Data for analysis
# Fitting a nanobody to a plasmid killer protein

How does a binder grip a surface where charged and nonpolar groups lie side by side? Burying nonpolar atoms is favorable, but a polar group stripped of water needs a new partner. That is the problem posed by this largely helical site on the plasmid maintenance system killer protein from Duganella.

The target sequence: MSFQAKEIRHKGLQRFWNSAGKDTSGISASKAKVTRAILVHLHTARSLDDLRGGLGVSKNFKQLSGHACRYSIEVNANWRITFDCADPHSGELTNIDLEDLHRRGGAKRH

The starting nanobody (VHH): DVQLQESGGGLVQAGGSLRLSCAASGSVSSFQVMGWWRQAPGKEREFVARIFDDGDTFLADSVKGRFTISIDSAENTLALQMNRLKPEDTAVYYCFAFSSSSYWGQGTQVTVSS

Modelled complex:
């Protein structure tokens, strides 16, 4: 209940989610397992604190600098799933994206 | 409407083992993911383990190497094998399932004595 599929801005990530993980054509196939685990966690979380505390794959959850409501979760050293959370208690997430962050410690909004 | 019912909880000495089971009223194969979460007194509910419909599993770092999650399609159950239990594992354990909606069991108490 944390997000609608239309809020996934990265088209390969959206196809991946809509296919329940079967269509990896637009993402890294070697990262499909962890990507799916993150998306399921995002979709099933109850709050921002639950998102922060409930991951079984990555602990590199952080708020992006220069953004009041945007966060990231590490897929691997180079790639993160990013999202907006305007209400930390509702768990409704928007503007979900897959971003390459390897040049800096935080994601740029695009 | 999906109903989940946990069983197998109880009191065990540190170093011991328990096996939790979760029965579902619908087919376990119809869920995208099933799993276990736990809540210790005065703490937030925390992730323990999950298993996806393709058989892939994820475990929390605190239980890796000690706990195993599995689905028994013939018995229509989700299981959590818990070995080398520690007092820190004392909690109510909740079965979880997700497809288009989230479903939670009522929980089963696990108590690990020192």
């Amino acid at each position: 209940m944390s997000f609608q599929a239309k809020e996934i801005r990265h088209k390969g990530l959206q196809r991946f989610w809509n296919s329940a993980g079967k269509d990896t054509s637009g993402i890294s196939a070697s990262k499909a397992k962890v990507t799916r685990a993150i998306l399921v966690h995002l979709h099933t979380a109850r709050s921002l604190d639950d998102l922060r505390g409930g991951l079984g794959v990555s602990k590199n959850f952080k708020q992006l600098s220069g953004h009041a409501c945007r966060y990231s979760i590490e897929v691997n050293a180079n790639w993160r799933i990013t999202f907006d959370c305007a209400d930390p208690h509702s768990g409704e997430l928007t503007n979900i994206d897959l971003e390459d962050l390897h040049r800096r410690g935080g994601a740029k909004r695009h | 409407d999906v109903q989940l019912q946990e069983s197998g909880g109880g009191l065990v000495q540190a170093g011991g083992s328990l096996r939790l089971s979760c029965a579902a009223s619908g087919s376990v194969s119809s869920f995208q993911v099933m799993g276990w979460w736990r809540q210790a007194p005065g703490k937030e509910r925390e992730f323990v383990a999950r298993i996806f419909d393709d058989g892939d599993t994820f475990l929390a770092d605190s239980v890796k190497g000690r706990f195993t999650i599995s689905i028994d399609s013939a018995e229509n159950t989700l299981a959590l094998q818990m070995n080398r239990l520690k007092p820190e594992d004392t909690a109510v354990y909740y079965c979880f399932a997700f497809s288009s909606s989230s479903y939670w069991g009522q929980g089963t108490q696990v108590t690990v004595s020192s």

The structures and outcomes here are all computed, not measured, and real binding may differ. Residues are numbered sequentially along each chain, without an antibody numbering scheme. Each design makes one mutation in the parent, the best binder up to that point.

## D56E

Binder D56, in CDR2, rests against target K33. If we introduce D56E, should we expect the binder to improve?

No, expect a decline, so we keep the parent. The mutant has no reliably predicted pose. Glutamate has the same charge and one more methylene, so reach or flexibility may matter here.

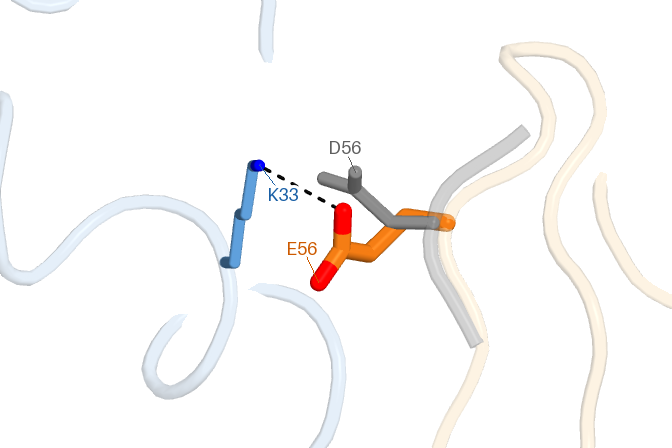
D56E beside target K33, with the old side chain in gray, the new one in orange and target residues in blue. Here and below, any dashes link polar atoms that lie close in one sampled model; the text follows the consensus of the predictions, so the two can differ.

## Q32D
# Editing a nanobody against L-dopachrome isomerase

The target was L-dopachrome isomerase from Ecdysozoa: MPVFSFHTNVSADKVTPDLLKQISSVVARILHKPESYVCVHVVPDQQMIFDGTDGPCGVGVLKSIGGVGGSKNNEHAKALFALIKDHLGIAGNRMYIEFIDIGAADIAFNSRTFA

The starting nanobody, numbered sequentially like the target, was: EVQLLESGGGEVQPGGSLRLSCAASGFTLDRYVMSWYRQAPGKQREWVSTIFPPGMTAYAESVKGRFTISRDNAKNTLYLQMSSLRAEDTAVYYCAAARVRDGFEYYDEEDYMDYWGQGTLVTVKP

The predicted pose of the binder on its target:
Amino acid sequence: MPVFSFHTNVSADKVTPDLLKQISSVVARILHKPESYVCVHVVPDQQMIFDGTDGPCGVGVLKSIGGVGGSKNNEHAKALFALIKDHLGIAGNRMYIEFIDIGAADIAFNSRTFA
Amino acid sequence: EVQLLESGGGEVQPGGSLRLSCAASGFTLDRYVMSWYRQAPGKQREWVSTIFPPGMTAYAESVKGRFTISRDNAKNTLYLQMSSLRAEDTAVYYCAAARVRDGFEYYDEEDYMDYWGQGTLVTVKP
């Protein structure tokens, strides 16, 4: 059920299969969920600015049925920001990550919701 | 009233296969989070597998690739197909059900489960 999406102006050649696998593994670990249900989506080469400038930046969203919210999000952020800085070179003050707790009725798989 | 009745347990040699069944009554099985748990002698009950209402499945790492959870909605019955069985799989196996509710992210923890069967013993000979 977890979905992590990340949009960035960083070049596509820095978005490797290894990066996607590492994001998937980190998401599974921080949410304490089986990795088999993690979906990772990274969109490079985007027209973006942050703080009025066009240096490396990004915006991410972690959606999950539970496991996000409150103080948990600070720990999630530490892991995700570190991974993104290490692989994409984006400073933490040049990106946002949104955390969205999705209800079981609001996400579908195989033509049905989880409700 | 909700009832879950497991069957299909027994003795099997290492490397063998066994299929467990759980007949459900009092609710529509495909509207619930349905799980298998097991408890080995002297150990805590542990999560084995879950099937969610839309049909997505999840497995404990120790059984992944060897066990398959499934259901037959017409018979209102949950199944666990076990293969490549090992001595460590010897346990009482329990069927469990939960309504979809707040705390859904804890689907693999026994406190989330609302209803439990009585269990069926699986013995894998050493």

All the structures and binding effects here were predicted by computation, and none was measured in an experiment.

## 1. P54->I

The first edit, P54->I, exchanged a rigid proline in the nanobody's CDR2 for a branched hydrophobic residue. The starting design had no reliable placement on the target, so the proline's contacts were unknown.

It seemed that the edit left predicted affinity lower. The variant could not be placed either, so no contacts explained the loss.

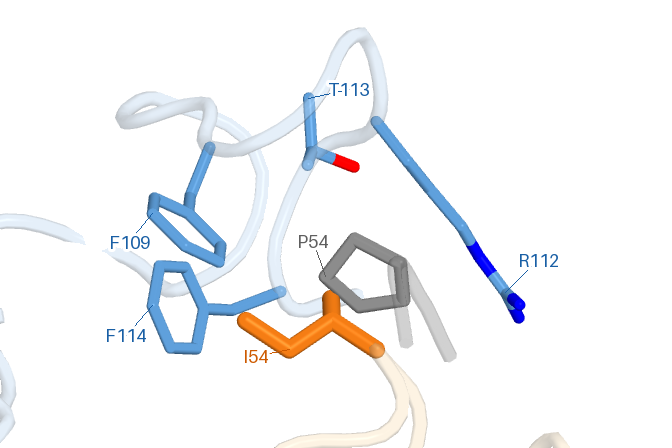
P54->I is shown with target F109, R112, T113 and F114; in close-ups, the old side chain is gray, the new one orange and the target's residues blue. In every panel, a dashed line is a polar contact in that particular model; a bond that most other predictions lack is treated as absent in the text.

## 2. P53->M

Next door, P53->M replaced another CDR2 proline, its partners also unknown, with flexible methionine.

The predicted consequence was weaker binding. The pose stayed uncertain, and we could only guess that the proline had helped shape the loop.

Your instructions
All lines above holding the word "from" make up the answer; copy each one.

Solution
How does a binder grip a surface where charged and nonpolar groups lie side by side? Burying nonpolar atoms is favorable, but a polar group stripped of water needs a new partner. That is the problem posed by this largely helical site on the plasmid maintenance system killer protein from Duganella.
The target was L-dopachrome isomerase from Ecdysozoa: MPVFSFHTNVSADKVTPDLLKQISSVVARILHKPESYVCVHVVPDQQMIFDGTDGPCGVGVLKSIGGVGGSKNNEHAKALFALIKDHLGIAGNRMYIEFIDIGAADIAFNSRTFA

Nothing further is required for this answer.